Elham Azizi Receives a CZI Science Diversity Leadership Award

By
Lorenza Favrot and Harry Kelso
October 19, 2022

Elham Azizi - Herbert and Florence Irving Assistant Professor of Cancer Data Research (in the Herbert and Florence Institute for Cancer Dynamics and the Herbert Irving Comprehensive Cancer Center) and Assistant Professor of Biomedical Engineering - has received a Chan Zuckerberg Initiative (CZI) Science Diversity Leadership award for her project titled “Computational Modeling of Regulatory Mechanisms in the Spatial Breast Tumor Microenvironment Purpose.” Launched earlier this year in collaboration with the National Academies of Sciences, Engineering, and Medicine (NASEM), the Science Diversity Leadership award recognizes outstanding early- to mid-career researchers in the biomedical sciences who foster diversity, equity, and inclusion in their scientific fields through their outreach, mentoring, teaching and leadership efforts.

The $1.15 million grant will support the Azizi lab for five years to develop novel machine learning tools to dissect underlying dysregulated mechanisms in the triple-negative breast tumor microenvironment through integrating spatial multi-omics data. Elham Azizi’s lab integrates novel machine learning techniques and cutting-edge genomic and imaging technologies to characterize the complex populations of interacting cell types in the tumor microenvironment and their underlying circuitry to guide improved and personalized cancer therapies.

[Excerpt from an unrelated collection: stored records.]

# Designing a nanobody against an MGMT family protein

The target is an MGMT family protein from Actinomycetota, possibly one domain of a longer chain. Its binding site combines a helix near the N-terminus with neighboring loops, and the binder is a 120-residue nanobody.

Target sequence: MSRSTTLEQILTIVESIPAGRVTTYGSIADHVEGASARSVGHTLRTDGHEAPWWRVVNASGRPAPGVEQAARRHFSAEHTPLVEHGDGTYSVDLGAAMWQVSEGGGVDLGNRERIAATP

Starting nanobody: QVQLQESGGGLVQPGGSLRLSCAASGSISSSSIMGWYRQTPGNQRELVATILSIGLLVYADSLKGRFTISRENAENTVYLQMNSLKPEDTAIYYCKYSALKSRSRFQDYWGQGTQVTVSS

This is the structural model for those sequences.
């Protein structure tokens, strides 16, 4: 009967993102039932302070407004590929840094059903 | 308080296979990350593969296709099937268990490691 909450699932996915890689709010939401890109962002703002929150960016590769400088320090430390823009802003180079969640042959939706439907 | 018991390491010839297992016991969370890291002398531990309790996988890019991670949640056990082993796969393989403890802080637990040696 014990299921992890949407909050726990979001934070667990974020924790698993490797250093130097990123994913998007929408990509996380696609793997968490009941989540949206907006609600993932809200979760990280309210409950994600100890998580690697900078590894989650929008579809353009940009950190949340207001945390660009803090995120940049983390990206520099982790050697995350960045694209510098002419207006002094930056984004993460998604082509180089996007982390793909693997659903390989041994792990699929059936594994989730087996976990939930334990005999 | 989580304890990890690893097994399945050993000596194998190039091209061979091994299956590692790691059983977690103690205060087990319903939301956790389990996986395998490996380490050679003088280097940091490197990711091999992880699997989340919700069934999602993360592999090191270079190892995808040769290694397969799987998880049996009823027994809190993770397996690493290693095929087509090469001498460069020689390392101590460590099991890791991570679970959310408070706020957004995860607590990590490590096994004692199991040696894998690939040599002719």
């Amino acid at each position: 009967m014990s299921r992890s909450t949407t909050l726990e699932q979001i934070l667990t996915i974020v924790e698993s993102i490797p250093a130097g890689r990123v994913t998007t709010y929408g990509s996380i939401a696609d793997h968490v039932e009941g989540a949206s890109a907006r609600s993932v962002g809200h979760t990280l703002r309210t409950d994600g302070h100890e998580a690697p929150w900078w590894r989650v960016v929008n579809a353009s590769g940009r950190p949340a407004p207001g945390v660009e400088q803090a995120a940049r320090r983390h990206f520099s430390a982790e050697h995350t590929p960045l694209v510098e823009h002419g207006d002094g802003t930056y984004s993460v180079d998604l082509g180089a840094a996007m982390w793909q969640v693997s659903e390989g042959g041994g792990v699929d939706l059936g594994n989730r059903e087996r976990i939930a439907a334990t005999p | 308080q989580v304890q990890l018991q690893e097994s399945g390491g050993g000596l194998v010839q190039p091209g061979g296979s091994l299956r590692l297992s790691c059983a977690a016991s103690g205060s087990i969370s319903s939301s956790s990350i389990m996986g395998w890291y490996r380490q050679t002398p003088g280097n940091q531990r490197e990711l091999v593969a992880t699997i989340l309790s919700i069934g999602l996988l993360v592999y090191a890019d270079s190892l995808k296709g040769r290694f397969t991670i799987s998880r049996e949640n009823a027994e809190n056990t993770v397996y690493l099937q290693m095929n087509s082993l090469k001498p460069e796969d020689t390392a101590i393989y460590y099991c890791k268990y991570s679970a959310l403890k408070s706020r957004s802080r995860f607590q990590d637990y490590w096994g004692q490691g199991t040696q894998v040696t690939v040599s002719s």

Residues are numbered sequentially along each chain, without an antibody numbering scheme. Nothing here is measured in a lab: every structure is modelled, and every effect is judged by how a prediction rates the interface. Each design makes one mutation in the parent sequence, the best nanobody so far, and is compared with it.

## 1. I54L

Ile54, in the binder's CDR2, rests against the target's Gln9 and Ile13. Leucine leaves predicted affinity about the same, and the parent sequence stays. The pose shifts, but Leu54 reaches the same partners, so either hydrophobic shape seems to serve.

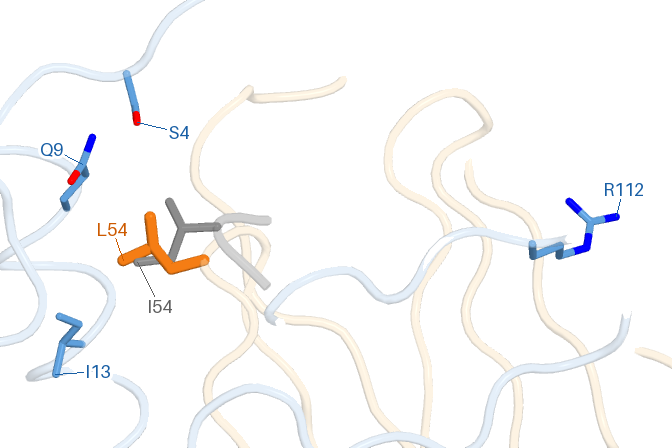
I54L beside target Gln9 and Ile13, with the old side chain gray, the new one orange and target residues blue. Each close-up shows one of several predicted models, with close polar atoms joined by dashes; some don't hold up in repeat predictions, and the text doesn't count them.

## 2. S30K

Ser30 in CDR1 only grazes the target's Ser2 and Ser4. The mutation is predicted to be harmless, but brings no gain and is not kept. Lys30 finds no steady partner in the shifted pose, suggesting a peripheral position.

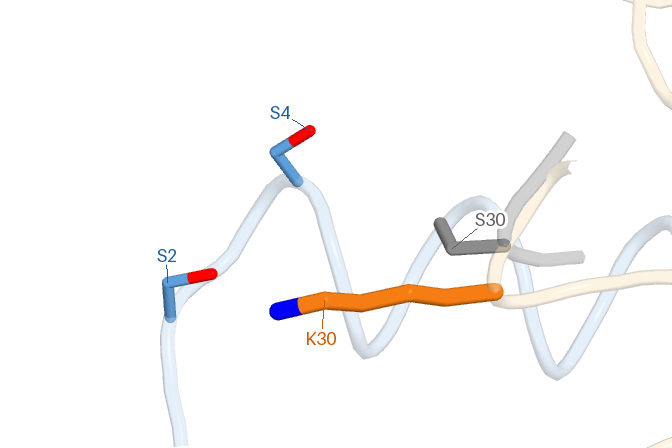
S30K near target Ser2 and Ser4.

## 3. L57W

“The Science Diversity Leadership program is unique in that it provides generous funding for both research and outreach activities, enabling us to make advances on both fronts,” Elham Azizi explains. “The project aims to study gene circuitry underlying dysfunctional immune cells interacting with breast tumor cells in patient specimens. Toward this goal, our group will develop machine learning techniques for integrating different types of spatially resolved genomic data, including transcriptional, proteomic, and epigenetic data. Our efforts will also include establishing workshops, courses, and internship opportunities for underrepresented high school and undergraduate students and engaging them in impactful research.”

However, Azizi sees the broader importance of diversity in science across the globe, especially regarding the ongoing protests in Iran, where she grew up and went to college. “In fostering diversity in our scientific community, it is important to recognize historical and ongoing inequities and how gender, cultural and ethnic identity impacts educational success from early stages of education,” says Azizi with regard to the mission of this award. “My personal experience with discrimination against women in Iran has shaped my philosophy in building a broadly inclusive program. I stand with the ongoing women-led uprising in Iran with the beautiful slogan of Women-Life-Freedom ignited by Mahsa Amini's death, though hers certainly not an isolated case and rather an embodiment of decades of systematic oppression of women. I was one of the fortunate ones who managed to immigrate and find extremely supportive mentors who lifted me at critical moments. This movement has unfortunately been confronted with brutal violence including attacks on university campuses such as my alma mater, Sharif University. I ask the scientific community to be the voice of students and women courageously fighting for freedom, and to not leave them in the darkness of internet shut down.”

Azizi added, “I believe creative, collaborative and multidisciplinary scientific research demands talents from diverse backgrounds. I cannot imagine the scientific advances and innovative solutions we would achieve if the protesting and perishing high-schoolers and college students had the same opportunities I had.”